Monday Morning Commute: Blue People Are Fucking AWESOME

coffee

Oh shiznit, fucking Monday before Christmas. I’m fucking excited for Christmas. It’s one of the more socially acceptable periods where you can be an utter disgusting fat ass. Pretty much everyone just eats to the point where they are rocketing awful, soul-crushing shits. Speaking of which, I’d like to mic half the toilets in the world during this time, and mix them into a caccophony of shit burst and groans of pain. I have absolutely no idea why that thought just came to me while I was typing this.
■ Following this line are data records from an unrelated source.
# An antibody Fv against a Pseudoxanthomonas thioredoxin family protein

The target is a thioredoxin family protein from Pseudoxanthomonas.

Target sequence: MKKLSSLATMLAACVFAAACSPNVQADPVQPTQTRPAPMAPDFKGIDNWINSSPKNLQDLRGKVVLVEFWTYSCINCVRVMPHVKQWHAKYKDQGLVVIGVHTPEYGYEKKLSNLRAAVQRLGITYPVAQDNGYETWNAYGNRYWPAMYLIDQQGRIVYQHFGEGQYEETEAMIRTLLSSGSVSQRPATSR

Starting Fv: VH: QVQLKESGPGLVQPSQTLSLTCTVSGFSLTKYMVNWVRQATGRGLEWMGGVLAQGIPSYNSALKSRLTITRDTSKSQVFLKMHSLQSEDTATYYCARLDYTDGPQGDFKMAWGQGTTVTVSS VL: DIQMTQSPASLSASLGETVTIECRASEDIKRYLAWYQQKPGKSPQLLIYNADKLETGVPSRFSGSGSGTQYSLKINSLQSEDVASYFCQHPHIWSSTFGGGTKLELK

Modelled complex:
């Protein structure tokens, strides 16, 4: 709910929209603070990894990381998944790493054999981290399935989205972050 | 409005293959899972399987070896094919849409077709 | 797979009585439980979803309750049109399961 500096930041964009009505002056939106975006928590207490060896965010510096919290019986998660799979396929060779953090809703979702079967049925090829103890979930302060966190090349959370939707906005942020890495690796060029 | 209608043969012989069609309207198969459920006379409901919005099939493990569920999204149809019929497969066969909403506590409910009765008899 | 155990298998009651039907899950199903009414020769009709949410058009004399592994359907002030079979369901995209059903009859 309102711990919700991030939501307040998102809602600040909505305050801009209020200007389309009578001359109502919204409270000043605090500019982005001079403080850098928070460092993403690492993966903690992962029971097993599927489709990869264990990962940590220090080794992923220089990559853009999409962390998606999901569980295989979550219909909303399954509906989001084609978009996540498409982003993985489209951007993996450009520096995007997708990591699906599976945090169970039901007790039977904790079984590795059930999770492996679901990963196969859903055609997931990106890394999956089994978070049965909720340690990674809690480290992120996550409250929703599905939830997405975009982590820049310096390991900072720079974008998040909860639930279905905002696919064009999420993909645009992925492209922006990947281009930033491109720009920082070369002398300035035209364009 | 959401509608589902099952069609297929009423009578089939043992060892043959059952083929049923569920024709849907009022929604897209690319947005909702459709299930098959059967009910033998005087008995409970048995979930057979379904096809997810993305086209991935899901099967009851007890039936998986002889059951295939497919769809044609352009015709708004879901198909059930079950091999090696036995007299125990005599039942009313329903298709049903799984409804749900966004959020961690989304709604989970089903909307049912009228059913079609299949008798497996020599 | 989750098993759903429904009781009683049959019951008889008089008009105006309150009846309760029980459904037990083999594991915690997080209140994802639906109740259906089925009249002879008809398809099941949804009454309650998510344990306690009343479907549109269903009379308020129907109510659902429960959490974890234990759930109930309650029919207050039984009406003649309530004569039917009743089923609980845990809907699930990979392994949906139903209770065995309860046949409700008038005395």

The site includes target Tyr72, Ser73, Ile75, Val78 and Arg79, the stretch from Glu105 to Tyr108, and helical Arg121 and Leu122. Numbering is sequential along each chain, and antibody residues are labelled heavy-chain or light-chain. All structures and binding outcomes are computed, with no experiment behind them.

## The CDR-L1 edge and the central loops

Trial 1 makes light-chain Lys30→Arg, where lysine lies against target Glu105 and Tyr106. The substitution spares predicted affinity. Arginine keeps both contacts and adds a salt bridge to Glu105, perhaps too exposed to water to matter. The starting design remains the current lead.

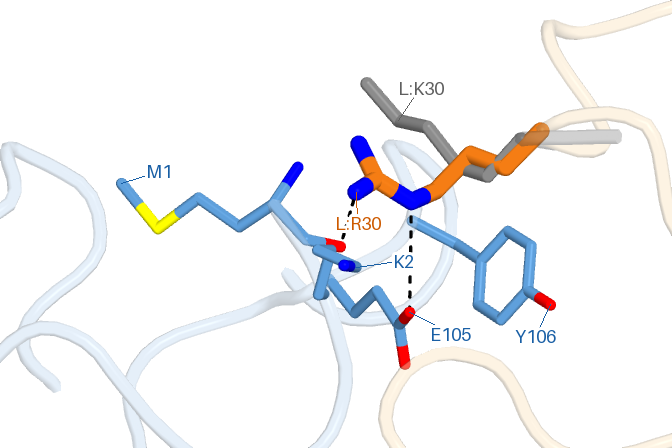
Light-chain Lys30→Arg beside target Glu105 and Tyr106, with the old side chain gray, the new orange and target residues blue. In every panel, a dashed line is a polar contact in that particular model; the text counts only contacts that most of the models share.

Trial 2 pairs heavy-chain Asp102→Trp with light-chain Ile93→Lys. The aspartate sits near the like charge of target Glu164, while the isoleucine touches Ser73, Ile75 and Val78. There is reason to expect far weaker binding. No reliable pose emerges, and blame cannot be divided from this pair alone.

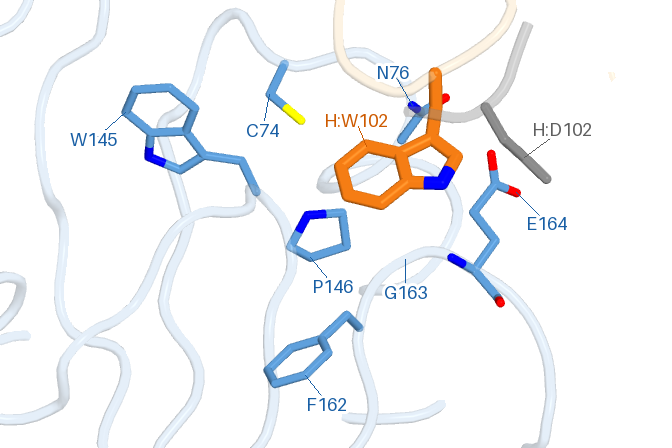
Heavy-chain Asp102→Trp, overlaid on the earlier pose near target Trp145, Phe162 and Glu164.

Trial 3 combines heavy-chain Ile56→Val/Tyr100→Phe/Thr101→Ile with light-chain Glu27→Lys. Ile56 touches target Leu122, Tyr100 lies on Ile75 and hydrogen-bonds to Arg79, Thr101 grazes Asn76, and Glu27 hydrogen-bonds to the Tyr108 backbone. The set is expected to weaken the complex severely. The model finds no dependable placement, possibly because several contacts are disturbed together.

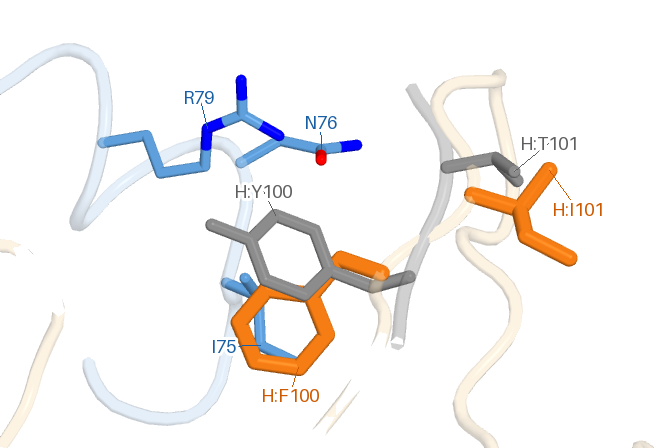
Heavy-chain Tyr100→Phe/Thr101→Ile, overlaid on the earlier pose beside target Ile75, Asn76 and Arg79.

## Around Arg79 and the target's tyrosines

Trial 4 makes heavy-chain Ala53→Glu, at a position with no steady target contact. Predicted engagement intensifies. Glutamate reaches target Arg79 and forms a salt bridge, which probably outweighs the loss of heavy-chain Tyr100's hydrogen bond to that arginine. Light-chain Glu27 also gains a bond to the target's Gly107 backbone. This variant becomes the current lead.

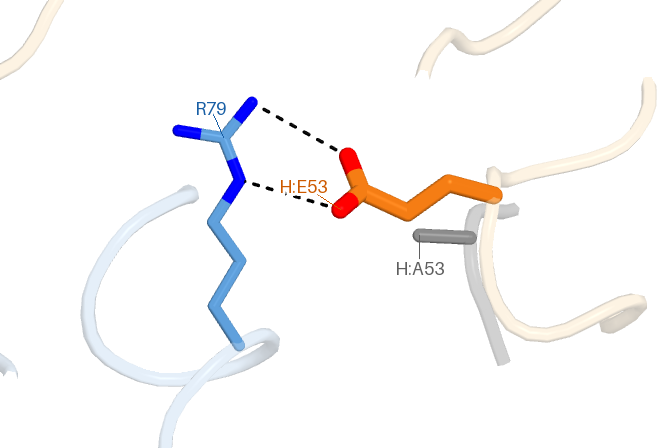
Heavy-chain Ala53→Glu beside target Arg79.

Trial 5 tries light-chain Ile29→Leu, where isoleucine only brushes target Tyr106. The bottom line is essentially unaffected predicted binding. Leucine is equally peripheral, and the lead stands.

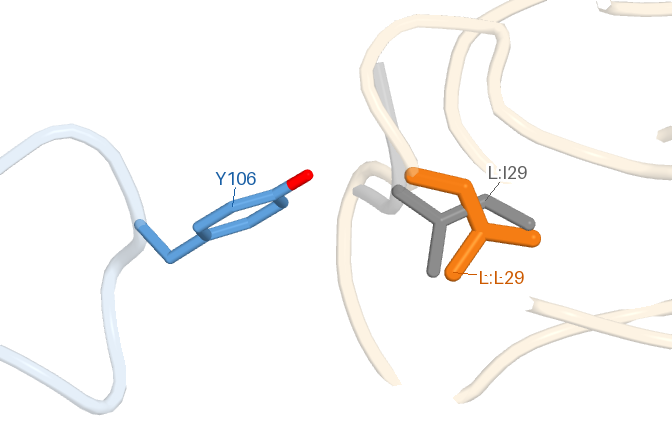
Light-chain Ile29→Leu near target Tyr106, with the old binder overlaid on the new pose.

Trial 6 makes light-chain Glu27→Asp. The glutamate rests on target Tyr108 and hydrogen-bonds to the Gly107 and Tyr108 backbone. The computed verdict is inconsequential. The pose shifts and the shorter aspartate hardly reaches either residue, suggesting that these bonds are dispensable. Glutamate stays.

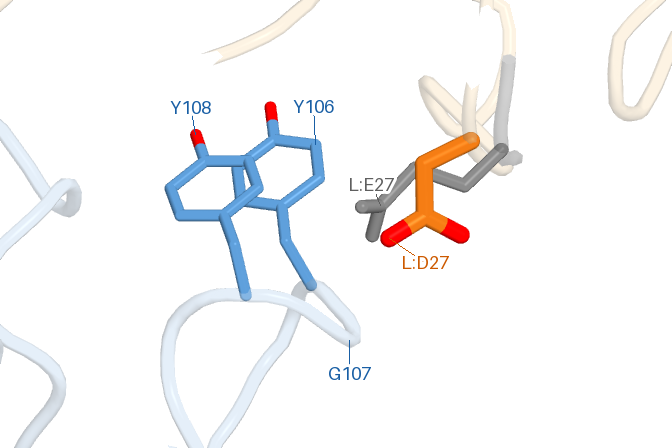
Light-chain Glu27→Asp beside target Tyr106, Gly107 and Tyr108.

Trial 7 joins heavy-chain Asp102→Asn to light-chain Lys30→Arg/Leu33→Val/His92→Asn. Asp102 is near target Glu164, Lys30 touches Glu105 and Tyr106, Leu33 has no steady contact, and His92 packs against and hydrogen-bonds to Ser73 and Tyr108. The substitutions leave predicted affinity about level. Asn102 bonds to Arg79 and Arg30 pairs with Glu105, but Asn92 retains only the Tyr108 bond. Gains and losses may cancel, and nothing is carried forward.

Monday Morning Commute. Every Monday I’m going to detail the various things I’m either currently or will be watching, reading, playing, and listening to in the next seven days. It’s Monday. You’ve got a long week of school, work, or compulsive masturbation to get through. Tell me the arts that you’re indulging in, to stave off suicide.

ava
Watching / Avatar

I’m going to write up something about Avatar today. But it’s been on my mind since I saw it. I walked out of the theater with a huge smile and hard nipples. I’m happy to report I still have said huge smile and hard nipples.

baroness
Listening / Baroness, Blue Record

Breaking my own rule and discussing music for a second straight week, I’ve been listening to Baroness’ Blue Record non-stop. My friend Jesse said it sounded like Mastodon, which is always a good way to get me to listen to something. And he wasn’t kidding. I kept forgetting about the recommendation. That’s because I have the attention span of a gnat, drugged, and drowning in a pool of water. Which makes absolutely no sense. Whatever, fuck you. But then the other site foolish enough to let me contribute to them, Mishka, called it their #1 album of the year. So I was like, fuck, Drinkwater, get on that shit. And then I did. And then I liked it. So there.

dietdew
Drinking / Diet Mountain Dew

I’m currently on my fifth can of Diet Mountain Dew of the writing session. Not of the day, mind you. That would be merely pedestrian. Pepsibones told me earlier that I should punch a hole in the refrigerator. Then I told him I only needed a couple more cans until that was feasible. I would disrupt the refrigerator’s molecular structure. I secretly wish that my caffeine addiction would alter me at some genetic level should I could be a superhero. You know, super powers and shit.

Unfortunately, I think this superpower is going to be called “Dying in a hospital of a brain tumor from too many chemicals ingested daily.”